I just went through a building the calc in excel and setting up a winder, in my mind. Then I priced the magnet wire :bigeyes: My calcs put me at about a 10% savings if I buy the wire in large quantities, not enough to make it worth while. Even priced some spool winding machines $10K for a new, about $2k for used. If you can find a good source for the wire, you might be able to save a little, but it would be hard to compete with the vendors.

I think I'll still build the winding machine just to do it and be able to make a coil when ever I want to. you never know, some one might want to buy it.
 
I've just had a look at the falcon inductor prices. :bigeyes:

I bought my last lot of inductors from Strassacker in Germany and their prices are much, much cheaper. eg. 2mH (1mm) from a UK supplier is about £10, from Germany it cost about £3.50! Ok there is p&p to consider but you only need to buy a few inductors to cover the difference. Their service was excellent.
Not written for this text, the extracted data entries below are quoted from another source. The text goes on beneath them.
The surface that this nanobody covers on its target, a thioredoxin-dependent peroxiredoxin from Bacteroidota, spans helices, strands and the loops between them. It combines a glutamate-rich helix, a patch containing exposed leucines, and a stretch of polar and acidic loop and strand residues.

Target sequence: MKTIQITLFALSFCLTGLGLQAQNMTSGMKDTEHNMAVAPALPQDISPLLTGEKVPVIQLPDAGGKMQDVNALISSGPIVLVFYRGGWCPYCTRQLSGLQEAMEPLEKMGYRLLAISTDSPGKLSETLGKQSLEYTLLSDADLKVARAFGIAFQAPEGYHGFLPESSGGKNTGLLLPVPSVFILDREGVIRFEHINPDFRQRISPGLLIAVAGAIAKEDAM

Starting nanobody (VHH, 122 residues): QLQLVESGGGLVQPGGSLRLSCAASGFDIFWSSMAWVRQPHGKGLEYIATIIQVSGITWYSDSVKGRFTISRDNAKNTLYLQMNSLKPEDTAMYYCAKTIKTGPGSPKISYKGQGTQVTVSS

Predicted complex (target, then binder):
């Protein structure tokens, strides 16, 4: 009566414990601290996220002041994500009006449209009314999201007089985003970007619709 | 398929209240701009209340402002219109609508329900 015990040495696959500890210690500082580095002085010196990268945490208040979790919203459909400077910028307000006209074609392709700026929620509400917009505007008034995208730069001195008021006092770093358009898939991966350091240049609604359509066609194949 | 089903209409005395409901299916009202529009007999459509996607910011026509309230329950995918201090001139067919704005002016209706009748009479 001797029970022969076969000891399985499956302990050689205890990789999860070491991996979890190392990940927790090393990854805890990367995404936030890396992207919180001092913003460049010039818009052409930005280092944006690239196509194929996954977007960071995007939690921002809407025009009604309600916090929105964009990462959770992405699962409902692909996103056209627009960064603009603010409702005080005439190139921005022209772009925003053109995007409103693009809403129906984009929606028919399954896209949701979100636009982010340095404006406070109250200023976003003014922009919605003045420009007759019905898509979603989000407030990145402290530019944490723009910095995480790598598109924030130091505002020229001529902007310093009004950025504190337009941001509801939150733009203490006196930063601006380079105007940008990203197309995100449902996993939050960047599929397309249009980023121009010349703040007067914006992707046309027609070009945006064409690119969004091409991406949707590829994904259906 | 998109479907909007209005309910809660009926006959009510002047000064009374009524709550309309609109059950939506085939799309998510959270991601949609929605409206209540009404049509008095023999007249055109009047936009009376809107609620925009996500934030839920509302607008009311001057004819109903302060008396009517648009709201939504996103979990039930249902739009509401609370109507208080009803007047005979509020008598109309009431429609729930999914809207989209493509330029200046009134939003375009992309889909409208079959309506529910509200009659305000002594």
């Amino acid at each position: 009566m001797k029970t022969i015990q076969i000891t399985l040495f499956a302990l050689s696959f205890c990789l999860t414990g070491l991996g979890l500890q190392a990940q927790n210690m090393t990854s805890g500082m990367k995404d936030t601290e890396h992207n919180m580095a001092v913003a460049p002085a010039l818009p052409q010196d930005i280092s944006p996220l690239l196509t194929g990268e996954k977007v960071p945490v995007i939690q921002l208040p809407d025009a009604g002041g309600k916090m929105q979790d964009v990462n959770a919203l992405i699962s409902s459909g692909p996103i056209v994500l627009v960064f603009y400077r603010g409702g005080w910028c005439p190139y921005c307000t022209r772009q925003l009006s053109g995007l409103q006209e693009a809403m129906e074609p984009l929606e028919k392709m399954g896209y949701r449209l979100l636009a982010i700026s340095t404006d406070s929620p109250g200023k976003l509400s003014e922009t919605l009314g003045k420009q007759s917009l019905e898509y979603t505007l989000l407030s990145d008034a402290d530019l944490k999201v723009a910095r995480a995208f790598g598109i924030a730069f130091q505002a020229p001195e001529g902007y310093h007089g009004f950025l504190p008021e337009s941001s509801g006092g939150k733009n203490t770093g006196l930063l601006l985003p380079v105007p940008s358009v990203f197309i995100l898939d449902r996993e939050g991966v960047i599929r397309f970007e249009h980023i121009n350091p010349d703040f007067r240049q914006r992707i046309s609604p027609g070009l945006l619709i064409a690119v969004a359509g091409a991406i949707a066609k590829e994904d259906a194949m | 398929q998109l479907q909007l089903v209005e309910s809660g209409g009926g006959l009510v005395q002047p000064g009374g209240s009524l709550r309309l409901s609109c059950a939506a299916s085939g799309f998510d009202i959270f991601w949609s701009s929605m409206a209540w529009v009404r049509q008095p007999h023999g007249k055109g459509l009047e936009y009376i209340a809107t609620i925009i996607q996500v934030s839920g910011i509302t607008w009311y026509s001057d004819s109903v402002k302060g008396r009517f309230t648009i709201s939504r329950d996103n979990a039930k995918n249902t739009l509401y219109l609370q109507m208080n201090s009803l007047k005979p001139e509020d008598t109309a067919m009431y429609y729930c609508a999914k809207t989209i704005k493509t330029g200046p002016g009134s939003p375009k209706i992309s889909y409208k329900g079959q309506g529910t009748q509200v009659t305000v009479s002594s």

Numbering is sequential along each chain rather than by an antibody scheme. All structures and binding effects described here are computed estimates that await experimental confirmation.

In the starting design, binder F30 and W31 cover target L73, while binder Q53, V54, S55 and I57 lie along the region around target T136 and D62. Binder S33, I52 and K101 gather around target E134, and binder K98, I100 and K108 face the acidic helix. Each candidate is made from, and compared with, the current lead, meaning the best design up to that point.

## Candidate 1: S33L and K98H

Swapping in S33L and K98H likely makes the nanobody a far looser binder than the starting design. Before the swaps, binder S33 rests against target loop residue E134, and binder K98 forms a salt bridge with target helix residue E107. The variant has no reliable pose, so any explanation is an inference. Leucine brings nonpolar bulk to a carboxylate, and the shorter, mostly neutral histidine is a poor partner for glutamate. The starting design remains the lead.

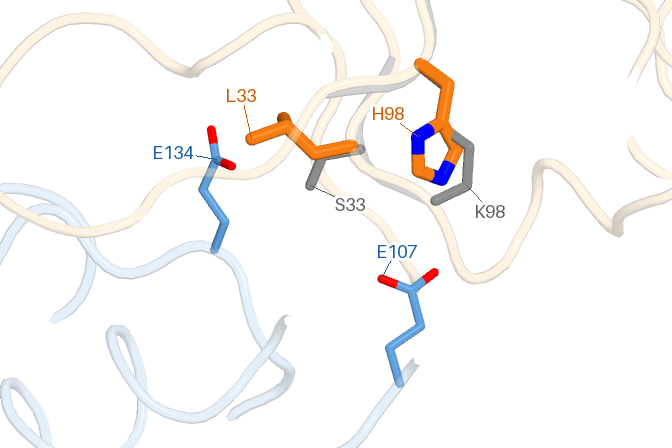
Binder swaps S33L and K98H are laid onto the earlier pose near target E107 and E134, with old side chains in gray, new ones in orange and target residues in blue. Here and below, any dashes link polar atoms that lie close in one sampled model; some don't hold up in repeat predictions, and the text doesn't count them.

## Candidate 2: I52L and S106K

In the past I have had some inductors from Wilmslow and IMO the quality was very poor. Thin wire (high DCR) and high price.

I have noticed that on ebay at the moment there is somebody selling Intertechnik inductors at amazing prices. He has limited values but it is well worth a look. Search for intertechnik and look in ebay shops.

Al
 
I would agree that it is a bit of a nightmare getting decent inductors in the uk- and decent resisitors too!

If you have to wind your own, try http://www.wires.co.uk/acatalog/sx_ec_wire.html they have lots of different diameters

You can also get air cored inductors from Audiocom- http://www.audiocom-uk.com/ but they are a bit expensive and the last time i tried ordereing from them the website broke, so best avoid.

As others have said, Stessacker- http://www.lautsprechershop.de/hifi/index_en.htm - offer excellent service (I had an email conversation with the guy there asking for some information at 11:30pm one night with immediate responses!) and the bits I bought on the sunday night arrived on the wednesday morning. Only accept paypal for payment, but they have all the bits you need :D
 
Winding a coil is so easy, just use a drill with adjustable speed. Better with two people, one guide the wire and the other control the drill...

We did that at elementary school grade 3. Each coil was perfect or almost perfect, just like a sewing machine can wind perfect or almost perfect "coils" of "wire"... same principle. It was also damn fast. Several layers of wire with about 20 turns per layer took a few minutes at most.
 
It might make sense to wind your own for really big inductors and large wire gauges. Looking for a 2.4mH 12ga coil, I found a spool of 12 ga magnet wire on eBay big enough to wind three for a little more North Creeks' price for one.

Smaller inductors and retail price for wire don't make sense to me either.